Question

How many moles of Al2O3 are formed from the reaction of 6.38*10^-3 mol of O2 and 9.15*10^-3 mol of Al?

Answer 1

4.58*10^-3 moles of Al2O3 will be produced.

1st) It is necessary to write the balanced equation:

`4Al+3O_2\text{ }\rightarrow2Al_2O_3`

From the balanced equation we know that 4 moles of Al react with 3 moles of O2.

2nd) Now it is necessary to find out the limiting reactant of the reaction, using the 6.38*10^-3 moles of O2 and 9.15*10^-3 moles of Al given.

With the moles in the balanced equation and the moles given we can calculate the limiting reactant:

`\begin{gathered} 4molAl-3molO_2_{} \\ 9.15\cdot10^(-3)molAl-x=(9.15\cdot10^(-3)molAl\cdot3molO_2)/(4molAl) \\ x=6.86\cdot10^(-3)molO_2 \end{gathered}`

Now we can see that 9.15*10^-3 moles of Al will need 6.86*10^-3 moles of O2, but we only have 6.38*10^-3 moles of O2, so as the amount of oxygen is not enough, O2 will be the limiting reactant.

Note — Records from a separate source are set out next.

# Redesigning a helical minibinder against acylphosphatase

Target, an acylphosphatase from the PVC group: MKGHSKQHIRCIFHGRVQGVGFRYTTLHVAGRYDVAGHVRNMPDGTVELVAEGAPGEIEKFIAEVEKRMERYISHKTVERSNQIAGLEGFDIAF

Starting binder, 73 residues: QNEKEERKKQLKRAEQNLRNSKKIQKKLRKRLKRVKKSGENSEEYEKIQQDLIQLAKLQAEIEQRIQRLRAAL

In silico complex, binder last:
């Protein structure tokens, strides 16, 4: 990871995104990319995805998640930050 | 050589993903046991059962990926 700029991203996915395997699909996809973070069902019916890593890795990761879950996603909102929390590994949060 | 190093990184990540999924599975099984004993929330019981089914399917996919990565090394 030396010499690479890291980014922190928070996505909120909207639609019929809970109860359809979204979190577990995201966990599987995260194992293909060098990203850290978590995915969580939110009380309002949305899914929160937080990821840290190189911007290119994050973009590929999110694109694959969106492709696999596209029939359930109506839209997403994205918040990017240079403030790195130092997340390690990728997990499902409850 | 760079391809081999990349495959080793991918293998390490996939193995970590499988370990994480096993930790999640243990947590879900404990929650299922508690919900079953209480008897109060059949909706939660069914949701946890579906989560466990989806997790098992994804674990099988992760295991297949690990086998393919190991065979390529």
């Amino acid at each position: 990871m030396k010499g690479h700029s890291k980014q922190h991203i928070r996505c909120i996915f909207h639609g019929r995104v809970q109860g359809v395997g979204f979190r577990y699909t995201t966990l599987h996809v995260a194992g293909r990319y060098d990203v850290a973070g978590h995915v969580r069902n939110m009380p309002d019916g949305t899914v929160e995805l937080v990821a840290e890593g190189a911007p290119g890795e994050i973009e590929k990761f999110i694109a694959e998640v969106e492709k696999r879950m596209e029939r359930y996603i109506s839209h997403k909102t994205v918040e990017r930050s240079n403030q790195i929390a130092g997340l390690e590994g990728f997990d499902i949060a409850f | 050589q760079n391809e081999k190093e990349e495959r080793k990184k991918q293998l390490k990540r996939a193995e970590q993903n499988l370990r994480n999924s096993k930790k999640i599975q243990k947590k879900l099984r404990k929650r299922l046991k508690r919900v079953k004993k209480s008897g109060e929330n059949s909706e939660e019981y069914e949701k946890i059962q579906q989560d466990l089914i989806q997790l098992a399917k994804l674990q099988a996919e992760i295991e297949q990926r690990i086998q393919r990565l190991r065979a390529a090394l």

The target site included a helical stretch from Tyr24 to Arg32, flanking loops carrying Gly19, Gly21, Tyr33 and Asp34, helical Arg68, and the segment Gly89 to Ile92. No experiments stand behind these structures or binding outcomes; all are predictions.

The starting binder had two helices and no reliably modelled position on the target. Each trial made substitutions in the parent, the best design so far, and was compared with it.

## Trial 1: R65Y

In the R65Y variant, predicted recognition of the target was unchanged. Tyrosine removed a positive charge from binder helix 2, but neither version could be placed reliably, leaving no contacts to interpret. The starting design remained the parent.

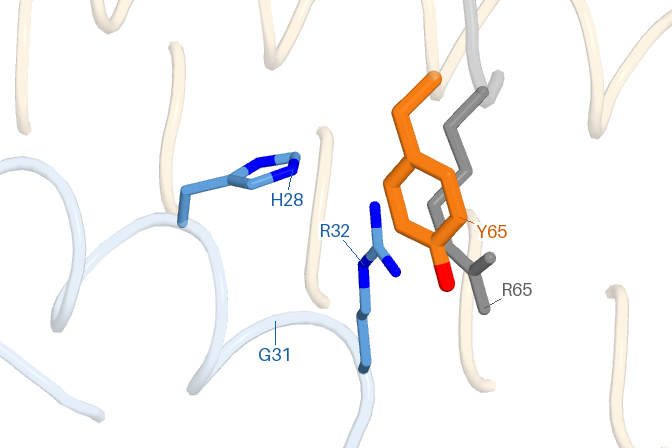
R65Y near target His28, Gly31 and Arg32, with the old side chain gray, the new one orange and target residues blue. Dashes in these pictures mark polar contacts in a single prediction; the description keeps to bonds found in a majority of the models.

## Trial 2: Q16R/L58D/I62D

3rd) Using the excess reactant (Al), we can calculate the moles of Al2O3 that will be produced:

`\begin{gathered} 4\text{molAl}-2molAl_2O_3 \\ 9.15\cdot10^(-3)molAl-x=\frac{9.15\cdot10^(-3)molAl\cdot2molAl_2O_3}{4\text{molAl}} \\ \\ x=4.58\cdot10^(-3)molAl_2O_3 \end{gathered}`

Finally, 4.58*10^-3 moles of Al2O3 will be produced.